### WORK INSTRUCTION
The word "DEDEDEDEDEDEERAEKVGKFMKKLSKHGNWEIILALLFFKALVKKIIETGEFLDELDEFLDEFEDDDEDDPQKLIARAFKLEEKIEESR" marks the lines to copy; find all of them in the entries below.

### INFORMATION SHOWN

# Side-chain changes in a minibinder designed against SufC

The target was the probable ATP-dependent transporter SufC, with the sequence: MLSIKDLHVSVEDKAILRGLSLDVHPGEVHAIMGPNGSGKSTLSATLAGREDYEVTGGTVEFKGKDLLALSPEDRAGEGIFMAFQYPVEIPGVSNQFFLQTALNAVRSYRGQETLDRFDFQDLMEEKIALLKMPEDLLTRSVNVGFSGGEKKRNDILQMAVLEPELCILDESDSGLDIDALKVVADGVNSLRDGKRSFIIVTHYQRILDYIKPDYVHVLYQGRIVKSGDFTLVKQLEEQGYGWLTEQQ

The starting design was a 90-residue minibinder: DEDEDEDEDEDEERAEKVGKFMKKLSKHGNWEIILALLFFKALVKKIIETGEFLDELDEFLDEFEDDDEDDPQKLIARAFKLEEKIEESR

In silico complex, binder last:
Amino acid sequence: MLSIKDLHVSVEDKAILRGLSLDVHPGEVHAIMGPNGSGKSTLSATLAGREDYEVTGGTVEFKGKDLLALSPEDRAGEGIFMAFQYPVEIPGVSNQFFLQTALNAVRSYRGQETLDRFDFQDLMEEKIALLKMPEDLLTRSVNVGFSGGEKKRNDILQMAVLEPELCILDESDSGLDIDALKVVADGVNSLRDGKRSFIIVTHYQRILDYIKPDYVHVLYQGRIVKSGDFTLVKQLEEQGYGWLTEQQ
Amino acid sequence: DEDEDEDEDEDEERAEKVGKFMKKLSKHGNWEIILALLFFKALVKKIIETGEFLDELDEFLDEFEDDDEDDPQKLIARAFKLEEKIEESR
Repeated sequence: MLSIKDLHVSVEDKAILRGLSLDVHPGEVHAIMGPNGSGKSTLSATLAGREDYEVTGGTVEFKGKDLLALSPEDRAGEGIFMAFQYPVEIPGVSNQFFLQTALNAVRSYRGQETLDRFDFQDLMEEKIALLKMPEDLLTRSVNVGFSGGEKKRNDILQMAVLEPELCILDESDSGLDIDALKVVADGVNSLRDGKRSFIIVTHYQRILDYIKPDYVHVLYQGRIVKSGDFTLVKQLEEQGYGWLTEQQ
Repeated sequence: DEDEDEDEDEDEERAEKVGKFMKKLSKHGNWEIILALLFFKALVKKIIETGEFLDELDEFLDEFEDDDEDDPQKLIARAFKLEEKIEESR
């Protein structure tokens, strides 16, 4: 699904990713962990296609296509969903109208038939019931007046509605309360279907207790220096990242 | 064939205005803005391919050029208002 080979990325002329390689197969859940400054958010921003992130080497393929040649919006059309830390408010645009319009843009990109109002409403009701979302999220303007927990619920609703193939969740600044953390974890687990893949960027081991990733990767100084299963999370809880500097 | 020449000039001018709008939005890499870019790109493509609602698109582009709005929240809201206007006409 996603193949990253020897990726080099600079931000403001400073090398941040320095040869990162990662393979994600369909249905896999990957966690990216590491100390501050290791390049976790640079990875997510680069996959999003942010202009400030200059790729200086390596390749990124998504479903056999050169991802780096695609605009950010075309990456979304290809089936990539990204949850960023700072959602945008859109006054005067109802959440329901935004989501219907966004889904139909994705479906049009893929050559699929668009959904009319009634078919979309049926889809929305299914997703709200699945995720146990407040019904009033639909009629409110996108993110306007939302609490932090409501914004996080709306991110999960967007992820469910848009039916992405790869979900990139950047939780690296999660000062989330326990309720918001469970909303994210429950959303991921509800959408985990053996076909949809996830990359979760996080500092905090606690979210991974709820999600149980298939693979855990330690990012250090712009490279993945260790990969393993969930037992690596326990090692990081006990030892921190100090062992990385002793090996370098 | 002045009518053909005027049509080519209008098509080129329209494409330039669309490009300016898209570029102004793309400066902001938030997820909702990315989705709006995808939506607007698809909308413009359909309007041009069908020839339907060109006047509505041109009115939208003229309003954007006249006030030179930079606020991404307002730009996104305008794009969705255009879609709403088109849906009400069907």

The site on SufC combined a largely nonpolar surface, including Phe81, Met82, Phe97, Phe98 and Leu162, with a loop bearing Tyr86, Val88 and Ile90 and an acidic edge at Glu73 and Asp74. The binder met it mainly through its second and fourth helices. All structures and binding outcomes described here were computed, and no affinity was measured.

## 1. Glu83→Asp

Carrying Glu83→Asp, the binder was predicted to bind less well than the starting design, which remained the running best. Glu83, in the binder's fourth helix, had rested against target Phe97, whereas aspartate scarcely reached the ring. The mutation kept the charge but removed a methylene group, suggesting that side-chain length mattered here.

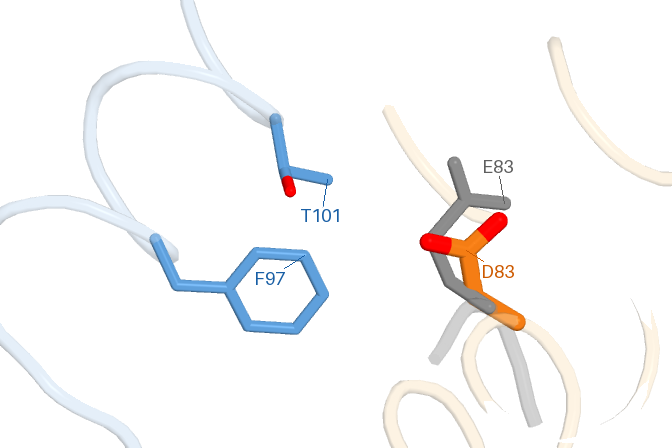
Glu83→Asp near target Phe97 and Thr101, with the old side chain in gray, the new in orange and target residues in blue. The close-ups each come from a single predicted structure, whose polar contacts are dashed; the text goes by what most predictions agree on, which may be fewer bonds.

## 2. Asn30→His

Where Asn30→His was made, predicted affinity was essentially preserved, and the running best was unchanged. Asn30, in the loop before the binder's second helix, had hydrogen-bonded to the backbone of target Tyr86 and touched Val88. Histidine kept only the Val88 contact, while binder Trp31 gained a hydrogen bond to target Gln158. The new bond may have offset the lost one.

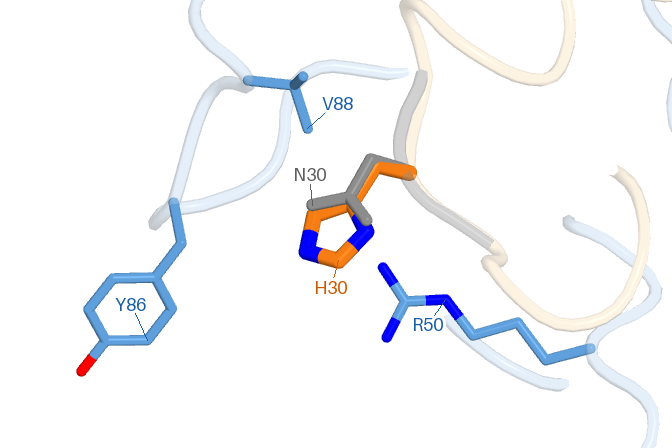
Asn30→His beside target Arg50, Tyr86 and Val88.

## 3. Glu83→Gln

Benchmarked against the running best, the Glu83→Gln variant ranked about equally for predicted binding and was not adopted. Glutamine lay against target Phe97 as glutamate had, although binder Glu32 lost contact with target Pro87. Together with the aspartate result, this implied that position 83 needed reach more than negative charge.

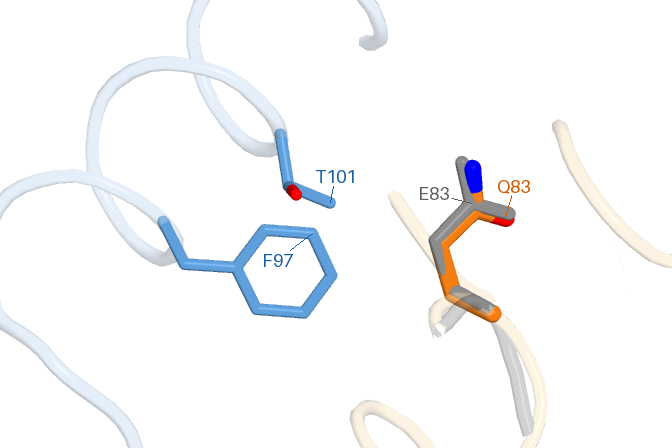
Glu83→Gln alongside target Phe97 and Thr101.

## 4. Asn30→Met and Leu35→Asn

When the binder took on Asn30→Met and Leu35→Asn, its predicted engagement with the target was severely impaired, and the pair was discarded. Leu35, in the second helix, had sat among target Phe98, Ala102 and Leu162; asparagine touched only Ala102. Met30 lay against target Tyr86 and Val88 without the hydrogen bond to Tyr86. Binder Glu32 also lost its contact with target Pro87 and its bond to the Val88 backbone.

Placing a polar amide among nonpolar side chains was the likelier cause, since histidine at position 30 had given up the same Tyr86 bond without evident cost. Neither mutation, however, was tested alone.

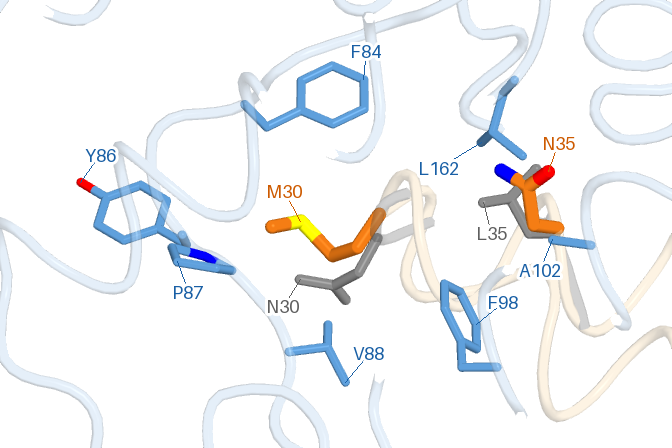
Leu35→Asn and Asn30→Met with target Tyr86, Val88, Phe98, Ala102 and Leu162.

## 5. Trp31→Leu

---

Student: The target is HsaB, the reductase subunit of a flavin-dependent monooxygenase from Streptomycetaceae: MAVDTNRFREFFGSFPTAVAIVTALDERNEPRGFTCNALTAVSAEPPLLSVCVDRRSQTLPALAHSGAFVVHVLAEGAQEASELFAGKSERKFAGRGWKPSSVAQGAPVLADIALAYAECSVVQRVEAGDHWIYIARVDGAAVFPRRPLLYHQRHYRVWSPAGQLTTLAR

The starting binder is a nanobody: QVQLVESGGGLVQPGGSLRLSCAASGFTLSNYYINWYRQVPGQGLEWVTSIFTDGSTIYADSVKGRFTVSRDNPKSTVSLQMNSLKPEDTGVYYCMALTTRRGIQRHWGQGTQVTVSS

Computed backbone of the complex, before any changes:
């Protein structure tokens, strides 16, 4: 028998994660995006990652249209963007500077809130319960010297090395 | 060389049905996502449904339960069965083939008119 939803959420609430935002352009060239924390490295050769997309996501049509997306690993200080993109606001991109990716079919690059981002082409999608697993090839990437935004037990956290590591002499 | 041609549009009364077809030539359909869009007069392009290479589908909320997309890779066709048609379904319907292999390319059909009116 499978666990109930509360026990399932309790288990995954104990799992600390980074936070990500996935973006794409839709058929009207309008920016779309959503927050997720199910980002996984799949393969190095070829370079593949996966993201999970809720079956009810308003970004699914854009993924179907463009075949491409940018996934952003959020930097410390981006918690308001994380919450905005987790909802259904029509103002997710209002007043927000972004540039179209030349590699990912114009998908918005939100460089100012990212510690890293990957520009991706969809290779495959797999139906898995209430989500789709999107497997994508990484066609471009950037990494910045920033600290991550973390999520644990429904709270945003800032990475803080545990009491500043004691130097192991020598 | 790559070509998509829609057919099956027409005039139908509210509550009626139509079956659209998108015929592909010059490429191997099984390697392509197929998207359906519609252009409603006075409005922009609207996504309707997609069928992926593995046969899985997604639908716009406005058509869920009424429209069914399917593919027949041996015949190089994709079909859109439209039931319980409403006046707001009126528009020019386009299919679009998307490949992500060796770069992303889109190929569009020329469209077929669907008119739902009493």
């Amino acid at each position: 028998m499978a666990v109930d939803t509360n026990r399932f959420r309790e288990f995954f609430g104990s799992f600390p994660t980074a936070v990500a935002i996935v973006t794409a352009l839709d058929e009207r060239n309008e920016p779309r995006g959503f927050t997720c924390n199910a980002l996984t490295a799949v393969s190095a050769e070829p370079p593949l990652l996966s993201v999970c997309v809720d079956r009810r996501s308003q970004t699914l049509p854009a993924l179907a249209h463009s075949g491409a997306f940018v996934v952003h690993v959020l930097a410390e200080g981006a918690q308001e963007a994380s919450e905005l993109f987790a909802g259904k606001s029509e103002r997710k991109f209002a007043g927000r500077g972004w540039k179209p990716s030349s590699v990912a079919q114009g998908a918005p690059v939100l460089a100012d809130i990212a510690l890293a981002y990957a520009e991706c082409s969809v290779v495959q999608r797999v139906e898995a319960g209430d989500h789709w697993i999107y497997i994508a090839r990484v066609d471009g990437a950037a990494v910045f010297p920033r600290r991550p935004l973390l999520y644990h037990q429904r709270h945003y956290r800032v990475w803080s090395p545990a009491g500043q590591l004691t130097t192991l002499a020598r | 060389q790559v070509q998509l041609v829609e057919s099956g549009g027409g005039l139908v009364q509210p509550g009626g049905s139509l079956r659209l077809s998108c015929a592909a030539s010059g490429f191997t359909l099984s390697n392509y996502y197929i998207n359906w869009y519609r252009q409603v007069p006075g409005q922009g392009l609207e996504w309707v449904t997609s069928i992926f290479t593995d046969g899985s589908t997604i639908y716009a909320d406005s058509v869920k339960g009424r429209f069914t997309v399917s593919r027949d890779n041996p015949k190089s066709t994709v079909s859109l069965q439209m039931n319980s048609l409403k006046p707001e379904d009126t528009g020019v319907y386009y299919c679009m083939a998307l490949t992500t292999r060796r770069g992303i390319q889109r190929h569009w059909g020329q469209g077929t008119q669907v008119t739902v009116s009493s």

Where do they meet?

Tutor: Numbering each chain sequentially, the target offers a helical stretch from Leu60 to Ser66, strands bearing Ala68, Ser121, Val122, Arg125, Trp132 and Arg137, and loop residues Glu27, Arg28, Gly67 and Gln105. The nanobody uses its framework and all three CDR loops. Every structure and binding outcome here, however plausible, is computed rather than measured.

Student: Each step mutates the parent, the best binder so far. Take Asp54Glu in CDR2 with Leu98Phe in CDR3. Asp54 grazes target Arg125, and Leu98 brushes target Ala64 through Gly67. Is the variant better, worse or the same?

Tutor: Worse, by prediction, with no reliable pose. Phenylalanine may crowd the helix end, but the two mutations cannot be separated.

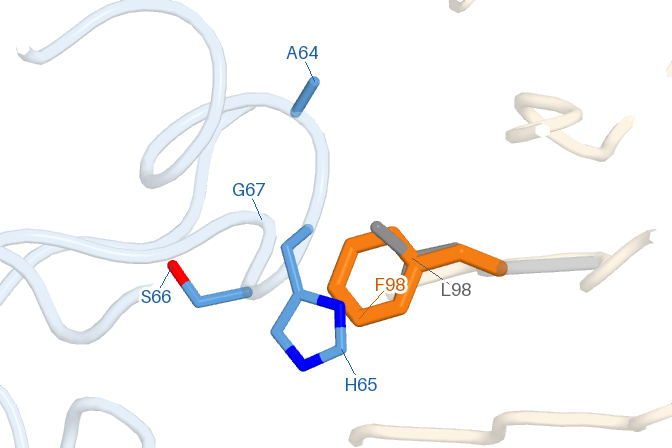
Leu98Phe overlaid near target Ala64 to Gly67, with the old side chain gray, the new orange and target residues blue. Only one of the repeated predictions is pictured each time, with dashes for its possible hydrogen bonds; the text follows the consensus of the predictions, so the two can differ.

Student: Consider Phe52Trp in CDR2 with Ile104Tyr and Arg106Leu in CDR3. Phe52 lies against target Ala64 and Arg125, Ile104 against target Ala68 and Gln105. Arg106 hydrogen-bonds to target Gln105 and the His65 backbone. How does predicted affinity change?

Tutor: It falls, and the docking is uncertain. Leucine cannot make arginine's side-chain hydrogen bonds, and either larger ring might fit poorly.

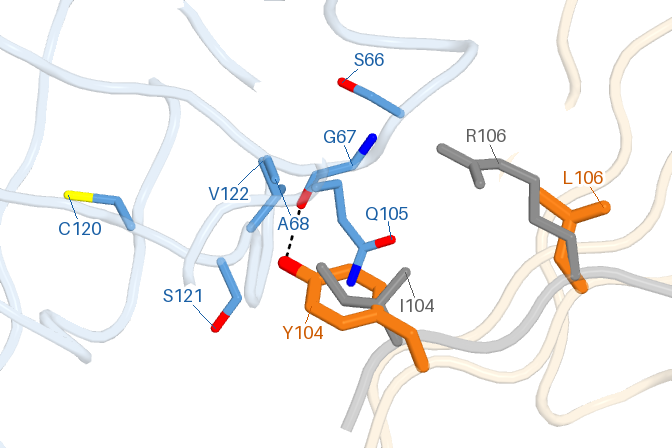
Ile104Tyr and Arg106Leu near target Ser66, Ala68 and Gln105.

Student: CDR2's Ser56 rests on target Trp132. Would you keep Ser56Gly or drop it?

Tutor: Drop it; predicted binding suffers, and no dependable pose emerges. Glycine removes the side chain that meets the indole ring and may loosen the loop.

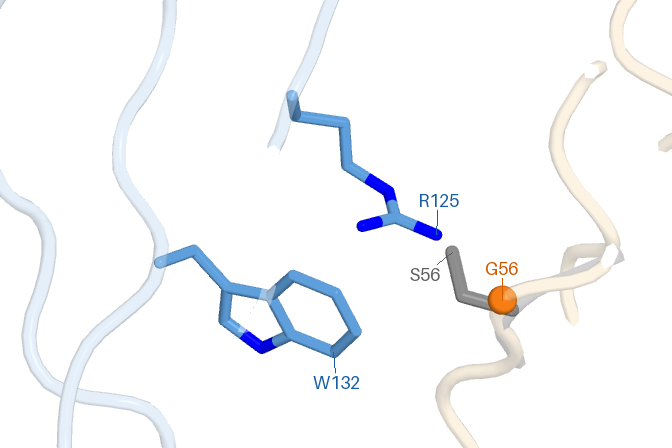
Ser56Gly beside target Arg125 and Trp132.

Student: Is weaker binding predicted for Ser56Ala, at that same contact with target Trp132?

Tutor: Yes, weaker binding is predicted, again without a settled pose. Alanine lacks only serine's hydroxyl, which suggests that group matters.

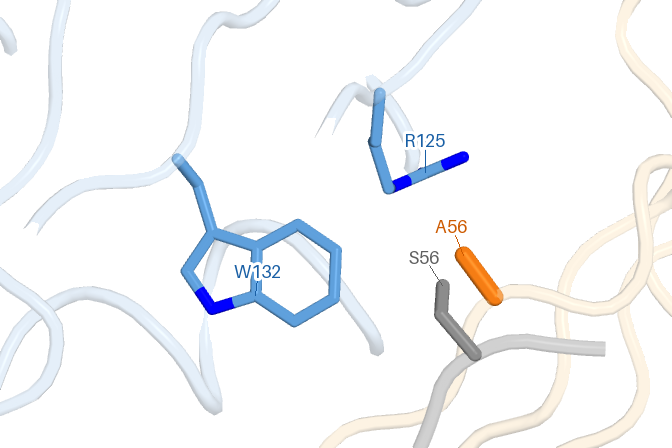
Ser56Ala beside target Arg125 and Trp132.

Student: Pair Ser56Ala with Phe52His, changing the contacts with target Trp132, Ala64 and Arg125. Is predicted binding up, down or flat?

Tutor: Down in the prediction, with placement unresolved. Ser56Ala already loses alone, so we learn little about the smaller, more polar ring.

--

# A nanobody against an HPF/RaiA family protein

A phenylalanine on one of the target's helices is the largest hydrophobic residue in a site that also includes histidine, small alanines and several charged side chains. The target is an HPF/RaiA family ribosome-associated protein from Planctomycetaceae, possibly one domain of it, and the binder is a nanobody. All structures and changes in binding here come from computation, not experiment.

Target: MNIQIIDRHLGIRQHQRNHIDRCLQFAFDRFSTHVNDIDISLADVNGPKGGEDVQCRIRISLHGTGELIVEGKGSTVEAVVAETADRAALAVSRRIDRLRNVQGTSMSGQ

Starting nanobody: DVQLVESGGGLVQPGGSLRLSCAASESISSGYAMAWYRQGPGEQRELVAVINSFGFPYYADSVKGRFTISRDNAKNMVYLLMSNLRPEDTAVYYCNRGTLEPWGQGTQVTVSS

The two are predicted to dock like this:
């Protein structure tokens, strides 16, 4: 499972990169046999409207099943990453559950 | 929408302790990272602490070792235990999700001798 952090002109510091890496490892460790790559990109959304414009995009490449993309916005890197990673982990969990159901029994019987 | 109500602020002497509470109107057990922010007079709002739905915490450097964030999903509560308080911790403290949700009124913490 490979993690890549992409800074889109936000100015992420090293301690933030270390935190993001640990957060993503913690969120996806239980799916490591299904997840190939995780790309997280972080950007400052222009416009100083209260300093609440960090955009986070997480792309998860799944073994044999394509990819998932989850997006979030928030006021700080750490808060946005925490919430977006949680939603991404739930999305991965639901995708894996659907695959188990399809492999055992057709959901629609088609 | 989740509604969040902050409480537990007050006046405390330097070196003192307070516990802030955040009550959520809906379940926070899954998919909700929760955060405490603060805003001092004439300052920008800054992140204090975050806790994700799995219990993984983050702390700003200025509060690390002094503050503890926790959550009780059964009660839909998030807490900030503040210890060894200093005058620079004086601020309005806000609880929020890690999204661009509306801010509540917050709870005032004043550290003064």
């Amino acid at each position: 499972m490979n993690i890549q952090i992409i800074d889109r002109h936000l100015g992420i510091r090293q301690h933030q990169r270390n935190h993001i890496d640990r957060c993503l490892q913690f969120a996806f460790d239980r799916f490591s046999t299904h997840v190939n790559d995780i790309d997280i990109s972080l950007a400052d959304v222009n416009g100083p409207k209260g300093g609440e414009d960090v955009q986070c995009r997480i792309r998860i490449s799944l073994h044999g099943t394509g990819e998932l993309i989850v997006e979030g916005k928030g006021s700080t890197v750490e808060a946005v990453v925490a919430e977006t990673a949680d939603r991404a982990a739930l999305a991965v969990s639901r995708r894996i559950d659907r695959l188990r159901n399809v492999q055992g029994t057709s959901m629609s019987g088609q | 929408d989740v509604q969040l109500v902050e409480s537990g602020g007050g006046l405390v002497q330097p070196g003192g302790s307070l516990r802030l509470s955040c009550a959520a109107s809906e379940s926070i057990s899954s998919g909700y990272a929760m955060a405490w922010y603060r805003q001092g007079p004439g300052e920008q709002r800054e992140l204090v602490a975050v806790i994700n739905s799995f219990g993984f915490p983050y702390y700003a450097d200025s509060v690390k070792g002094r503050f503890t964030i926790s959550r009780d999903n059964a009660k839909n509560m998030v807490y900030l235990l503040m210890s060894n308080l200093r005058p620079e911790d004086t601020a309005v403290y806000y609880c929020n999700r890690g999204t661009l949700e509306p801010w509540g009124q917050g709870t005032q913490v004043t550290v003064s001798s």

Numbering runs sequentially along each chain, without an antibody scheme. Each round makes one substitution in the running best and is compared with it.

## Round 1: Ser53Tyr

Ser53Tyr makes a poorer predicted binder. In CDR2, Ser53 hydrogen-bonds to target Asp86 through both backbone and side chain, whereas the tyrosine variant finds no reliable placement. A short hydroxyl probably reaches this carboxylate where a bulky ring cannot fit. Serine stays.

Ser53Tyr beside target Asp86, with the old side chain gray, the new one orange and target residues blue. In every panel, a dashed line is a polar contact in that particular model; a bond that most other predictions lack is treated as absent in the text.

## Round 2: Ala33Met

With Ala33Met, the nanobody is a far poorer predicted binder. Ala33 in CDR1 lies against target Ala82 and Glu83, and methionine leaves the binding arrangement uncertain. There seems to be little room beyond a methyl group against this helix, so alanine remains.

### FINAL ANSWER
The starting design was a 90-residue minibinder: DEDEDEDEDEDEERAEKVGKFMKKLSKHGNWEIILALLFFKALVKKIIETGEFLDELDEFLDEFEDDDEDDPQKLIARAFKLEEKIEESR
Amino acid sequence: DEDEDEDEDEDEERAEKVGKFMKKLSKHGNWEIILALLFFKALVKKIIETGEFLDELDEFLDEFEDDDEDDPQKLIARAFKLEEKIEESR
Repeated sequence: DEDEDEDEDEDEERAEKVGKFMKKLSKHGNWEIILALLFFKALVKKIIETGEFLDELDEFLDEFEDDDEDDPQKLIARAFKLEEKIEESR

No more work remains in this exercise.